周國棟仔細詢問攻占兔兒關的經過,才知道苗振宗和周武定輕易得手的原因,除了他們進攻勇猛之外,關鍵還是祁三升受傷戰敗之后,昆明的西軍已經軍心動搖,亂作一團,兔兒關雖有少量守軍拼死抵抗,卻無法得到后方的支援,最后被苗振宗和周武定擊敗。
根據俘虜的口供,祁三升的傷勢非常嚴重,已經不能視事,昆明城里的西軍群龍無首,很多文官武將都覺得昆明守不住了,帶著部隊和家眷棄城而逃,而且愈演愈烈,已經變成一場包括所有軍民官紳的大逃亡,昆明現在就是一座不設防的城市,苗振宗和周武定乘勝進軍,很可能兵不血刃的占領昆明。

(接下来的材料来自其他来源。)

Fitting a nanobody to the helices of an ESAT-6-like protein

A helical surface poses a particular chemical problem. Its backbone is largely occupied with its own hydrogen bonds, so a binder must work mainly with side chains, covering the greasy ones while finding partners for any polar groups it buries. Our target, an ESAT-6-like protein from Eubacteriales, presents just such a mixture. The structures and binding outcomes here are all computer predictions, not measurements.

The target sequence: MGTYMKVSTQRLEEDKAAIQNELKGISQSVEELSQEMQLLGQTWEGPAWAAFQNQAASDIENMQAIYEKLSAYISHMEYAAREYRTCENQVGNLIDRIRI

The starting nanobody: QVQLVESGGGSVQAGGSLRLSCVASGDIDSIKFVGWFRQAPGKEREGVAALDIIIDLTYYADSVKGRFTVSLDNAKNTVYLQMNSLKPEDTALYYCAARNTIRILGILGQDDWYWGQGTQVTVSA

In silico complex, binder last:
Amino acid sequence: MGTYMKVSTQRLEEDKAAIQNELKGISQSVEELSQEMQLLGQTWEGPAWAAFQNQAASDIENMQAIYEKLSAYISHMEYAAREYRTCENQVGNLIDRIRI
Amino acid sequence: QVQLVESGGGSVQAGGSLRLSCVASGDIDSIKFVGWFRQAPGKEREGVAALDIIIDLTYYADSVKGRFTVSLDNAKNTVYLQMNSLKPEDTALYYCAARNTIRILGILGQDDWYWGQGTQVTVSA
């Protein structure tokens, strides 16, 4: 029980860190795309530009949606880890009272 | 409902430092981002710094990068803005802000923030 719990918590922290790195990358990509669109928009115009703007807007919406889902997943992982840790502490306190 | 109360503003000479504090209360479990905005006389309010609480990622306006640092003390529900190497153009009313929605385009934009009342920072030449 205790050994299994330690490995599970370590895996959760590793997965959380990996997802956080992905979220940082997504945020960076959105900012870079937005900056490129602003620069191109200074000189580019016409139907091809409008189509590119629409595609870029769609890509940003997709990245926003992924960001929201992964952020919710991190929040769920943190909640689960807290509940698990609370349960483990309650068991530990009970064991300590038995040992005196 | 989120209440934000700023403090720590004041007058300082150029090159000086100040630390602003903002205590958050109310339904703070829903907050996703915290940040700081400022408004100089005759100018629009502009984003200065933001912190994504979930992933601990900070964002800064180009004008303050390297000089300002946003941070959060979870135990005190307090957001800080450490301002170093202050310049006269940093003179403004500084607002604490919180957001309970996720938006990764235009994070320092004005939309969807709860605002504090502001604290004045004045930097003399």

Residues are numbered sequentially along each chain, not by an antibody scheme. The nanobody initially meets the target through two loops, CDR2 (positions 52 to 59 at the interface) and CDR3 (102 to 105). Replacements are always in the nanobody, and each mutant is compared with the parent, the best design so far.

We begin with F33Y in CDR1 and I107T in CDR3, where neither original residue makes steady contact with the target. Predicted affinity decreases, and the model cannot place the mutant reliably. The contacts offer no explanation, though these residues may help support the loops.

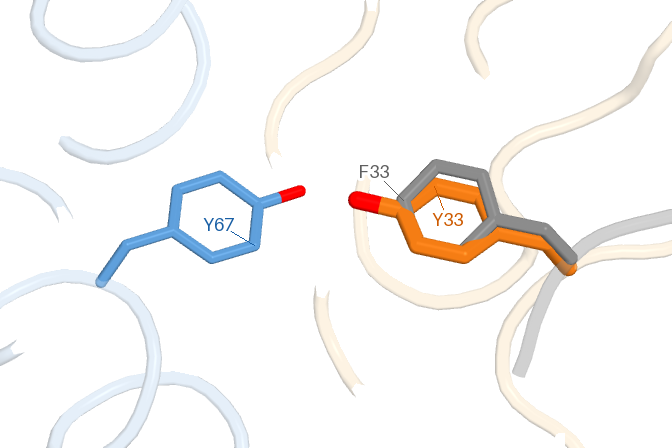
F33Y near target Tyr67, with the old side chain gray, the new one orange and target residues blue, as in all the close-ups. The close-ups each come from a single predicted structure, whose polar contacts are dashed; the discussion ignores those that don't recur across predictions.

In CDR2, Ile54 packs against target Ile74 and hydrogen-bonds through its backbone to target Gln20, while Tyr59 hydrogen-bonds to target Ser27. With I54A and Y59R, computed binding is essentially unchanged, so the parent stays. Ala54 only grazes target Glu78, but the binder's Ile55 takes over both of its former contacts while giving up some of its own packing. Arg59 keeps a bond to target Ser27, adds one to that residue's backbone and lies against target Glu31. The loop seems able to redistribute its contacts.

“苗振宗和周武定這兩個家伙,分明是想搶功啊,也罷,這也是他們掙來的機會,本軍長寬宏大量,不和他們爭搶攻占昆明的首功了。”
周國棟傳令全軍,加速前進,配合苗振宗和周武定攻占昆明,追殺逃散的西軍,云南地域廣闊,偏遠地方不易征戰,只靠楚軍的力量平定整個云南,還要花費幾個月的時間,周國棟對這種吃力不討好的任務沒什么興趣,準備都扔給苗振宗和周武定。
兩天之后,周國棟和劉體純并肩策馬,從北門進入昆明,城門上,楚軍的方旗迎風飄揚。
發財了!
孫可望打仗的本事不行,卻是一個難得的內政高手,在云南經營了這幾年,囤積的各種錢糧物資堆積如山,周國棟挑選了一批楚軍急需的糧食火藥和藥品,派人運往貴州譚嘯處,又命令苗振宗和周武定,繼續向云南腹地進軍,掃蕩各個州府司衛,消滅仍然不肯投降的西軍。

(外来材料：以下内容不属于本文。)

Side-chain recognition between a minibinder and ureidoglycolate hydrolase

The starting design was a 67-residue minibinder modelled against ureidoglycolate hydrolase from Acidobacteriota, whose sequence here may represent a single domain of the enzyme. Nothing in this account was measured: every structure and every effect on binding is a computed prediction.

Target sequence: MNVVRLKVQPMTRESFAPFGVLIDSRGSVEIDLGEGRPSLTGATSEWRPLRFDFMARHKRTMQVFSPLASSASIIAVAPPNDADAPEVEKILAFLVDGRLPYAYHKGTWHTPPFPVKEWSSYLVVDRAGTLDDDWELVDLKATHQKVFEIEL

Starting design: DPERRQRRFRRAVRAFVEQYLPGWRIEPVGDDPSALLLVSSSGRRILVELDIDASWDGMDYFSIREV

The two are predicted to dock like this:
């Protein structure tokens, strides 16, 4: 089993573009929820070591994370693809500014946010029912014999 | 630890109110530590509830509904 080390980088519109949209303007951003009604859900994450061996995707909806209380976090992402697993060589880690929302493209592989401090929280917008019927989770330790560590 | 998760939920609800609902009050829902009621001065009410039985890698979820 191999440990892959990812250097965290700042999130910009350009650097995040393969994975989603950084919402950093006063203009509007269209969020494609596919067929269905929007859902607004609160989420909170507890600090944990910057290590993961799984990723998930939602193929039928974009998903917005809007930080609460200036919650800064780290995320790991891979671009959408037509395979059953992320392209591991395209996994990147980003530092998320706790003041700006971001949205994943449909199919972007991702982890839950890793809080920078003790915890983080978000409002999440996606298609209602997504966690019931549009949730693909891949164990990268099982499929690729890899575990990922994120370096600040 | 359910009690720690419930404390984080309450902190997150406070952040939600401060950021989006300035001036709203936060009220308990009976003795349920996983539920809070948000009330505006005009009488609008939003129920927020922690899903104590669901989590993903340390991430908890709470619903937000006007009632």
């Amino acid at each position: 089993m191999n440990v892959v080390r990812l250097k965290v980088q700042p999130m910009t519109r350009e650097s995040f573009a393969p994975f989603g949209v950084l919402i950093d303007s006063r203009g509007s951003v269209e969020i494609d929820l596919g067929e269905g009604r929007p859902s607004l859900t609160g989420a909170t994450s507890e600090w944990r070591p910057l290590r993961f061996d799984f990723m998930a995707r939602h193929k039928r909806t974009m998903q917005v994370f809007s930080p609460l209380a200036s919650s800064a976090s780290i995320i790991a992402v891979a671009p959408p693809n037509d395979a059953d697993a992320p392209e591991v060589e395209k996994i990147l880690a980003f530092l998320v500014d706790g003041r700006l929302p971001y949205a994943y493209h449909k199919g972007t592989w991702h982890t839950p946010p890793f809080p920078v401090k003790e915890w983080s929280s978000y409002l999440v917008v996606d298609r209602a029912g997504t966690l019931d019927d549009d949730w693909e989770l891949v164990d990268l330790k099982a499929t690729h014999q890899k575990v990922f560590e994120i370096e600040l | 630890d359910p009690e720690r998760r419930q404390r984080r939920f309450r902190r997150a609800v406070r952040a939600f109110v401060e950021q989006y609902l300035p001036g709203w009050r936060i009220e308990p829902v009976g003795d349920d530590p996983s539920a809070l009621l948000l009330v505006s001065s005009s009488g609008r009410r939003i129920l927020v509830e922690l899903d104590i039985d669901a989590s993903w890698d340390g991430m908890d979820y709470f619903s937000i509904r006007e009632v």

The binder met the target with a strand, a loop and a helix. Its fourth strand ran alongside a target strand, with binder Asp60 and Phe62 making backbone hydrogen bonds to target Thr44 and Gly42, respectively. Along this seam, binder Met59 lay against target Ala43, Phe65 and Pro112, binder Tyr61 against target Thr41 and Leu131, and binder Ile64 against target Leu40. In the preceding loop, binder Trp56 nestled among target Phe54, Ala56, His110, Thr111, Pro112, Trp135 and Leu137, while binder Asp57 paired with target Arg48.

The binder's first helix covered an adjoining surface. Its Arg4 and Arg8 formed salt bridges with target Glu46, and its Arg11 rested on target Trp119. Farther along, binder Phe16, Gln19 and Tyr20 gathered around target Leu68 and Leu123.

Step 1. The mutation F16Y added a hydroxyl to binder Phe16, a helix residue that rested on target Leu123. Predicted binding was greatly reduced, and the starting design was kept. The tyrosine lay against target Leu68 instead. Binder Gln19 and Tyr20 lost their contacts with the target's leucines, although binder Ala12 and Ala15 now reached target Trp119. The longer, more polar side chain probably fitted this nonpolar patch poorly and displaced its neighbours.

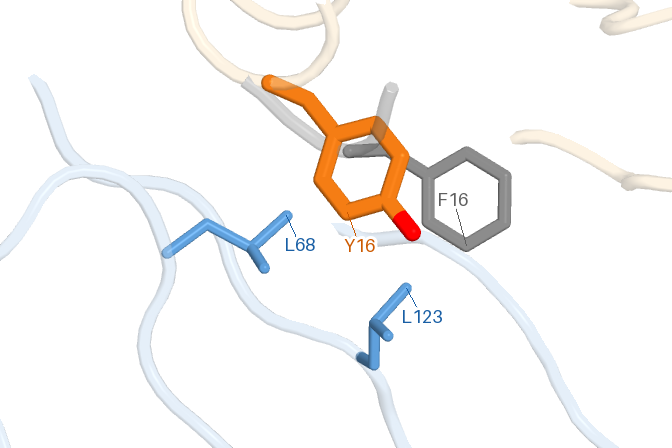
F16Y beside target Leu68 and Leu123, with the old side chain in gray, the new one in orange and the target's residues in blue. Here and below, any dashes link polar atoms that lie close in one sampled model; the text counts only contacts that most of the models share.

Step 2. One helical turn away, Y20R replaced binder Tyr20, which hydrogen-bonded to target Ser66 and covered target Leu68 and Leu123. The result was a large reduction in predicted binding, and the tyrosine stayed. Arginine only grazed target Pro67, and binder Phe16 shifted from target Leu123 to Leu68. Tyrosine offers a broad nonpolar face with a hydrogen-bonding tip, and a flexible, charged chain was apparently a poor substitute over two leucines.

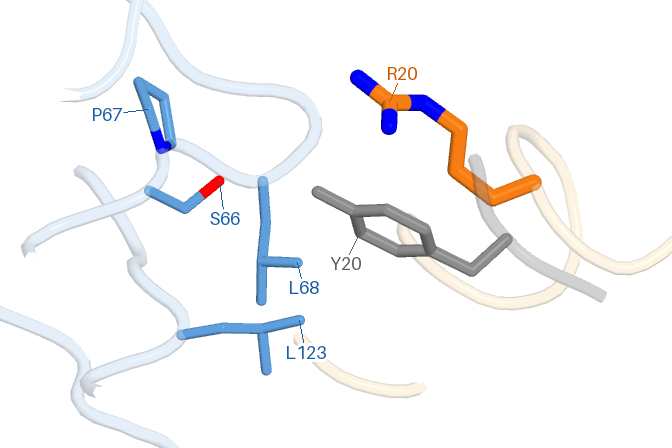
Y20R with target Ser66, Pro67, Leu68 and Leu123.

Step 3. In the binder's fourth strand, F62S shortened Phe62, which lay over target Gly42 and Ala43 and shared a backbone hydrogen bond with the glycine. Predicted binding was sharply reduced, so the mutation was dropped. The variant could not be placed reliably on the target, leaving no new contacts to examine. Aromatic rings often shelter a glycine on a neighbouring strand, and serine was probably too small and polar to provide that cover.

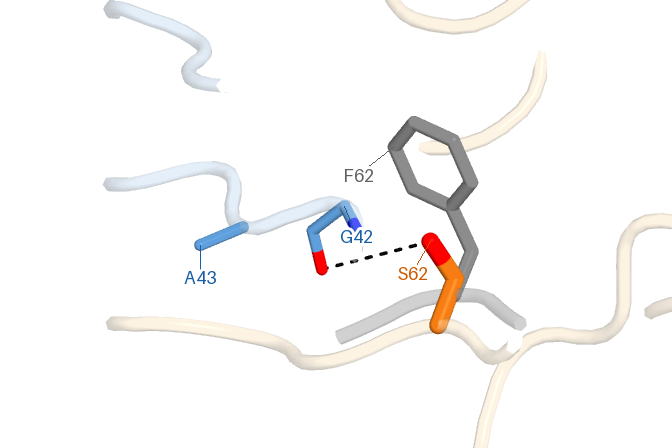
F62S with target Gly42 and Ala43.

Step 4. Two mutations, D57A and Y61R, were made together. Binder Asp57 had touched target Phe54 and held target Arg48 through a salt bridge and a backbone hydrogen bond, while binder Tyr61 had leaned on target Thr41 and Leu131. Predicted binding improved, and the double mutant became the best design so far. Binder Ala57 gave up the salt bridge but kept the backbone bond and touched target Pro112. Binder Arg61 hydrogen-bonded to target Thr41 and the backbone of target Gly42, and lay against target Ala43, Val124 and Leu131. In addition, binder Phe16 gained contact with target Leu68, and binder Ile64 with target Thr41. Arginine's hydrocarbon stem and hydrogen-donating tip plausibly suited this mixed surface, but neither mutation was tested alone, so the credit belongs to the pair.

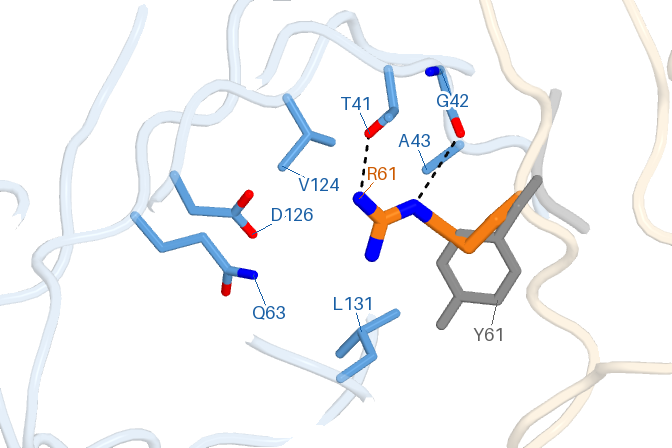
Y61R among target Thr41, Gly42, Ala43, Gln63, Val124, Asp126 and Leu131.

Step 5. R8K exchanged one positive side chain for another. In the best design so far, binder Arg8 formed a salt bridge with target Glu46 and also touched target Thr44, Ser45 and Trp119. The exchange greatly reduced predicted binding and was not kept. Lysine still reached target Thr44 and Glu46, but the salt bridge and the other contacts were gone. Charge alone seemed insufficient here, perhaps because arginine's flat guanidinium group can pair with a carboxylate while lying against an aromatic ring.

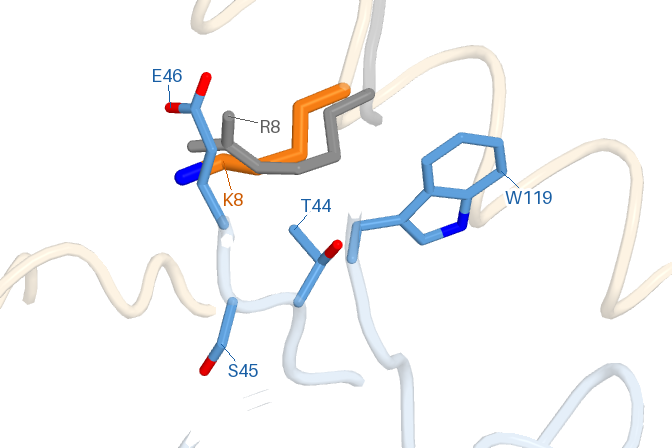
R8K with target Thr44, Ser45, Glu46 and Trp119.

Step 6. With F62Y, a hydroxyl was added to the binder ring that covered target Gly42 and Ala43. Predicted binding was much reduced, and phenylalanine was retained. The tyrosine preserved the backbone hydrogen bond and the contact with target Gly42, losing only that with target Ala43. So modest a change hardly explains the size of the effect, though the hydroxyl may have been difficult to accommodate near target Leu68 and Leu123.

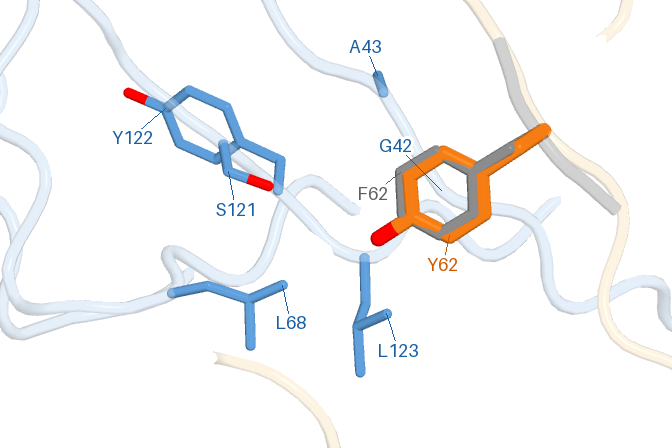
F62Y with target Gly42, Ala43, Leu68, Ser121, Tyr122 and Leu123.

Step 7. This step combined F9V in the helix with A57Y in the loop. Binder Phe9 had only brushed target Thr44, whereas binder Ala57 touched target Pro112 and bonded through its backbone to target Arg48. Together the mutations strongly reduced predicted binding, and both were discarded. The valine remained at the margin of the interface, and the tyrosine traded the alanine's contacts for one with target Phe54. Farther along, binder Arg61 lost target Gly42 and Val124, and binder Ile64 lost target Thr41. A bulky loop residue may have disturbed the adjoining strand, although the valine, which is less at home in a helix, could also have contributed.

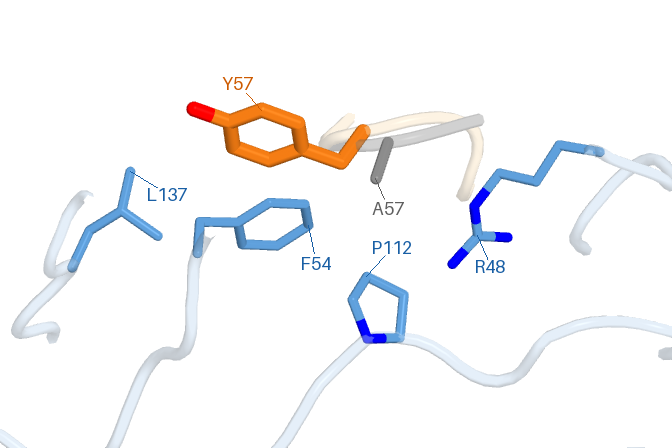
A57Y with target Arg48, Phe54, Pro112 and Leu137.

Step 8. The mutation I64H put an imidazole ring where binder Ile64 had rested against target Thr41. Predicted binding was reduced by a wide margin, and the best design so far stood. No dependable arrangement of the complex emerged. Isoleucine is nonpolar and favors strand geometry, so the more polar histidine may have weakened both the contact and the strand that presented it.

攻占昆明之后,西南戰事大局已定,唯一美中不足的是,沒有找到永王朱慈煥的下落,根據俘虜交待,西軍逃離昆明的時候把他也帶走了,據說是逃往鎮雄一帶,劉體純立刻帶著上萬精銳殺向鎮雄,力求鏟草除根…
湖南戰場上,孫可望經過一段時間的準備,命令長沙、衡陽和岳州等地的西軍同時突圍,向貴州方向撤退。
湖南中部有好幾條大江大河,除了湘江之外,沅水和瀟水都是非常重要的水路,如果有充足的時間,充足的船只,西軍撤退的最佳路線是從湘江進入瀟水,然后在常德集結,再從沅水撤往湘西的清水江,從水路返回貴州。
這條路線省時省力,可以把大部分部隊完整的帶回貴州,回到貴州后,還可以第一時間和馮雙禮會師,下一步是攻是守或者繼續向云南撤退,都有回旋的余地,可是呂仁青和滕雙林攻占益陽等地后,掐斷了瀟水的水路,常德也變得非常危險,孫可望考慮再三,還是決定從陸路撤退。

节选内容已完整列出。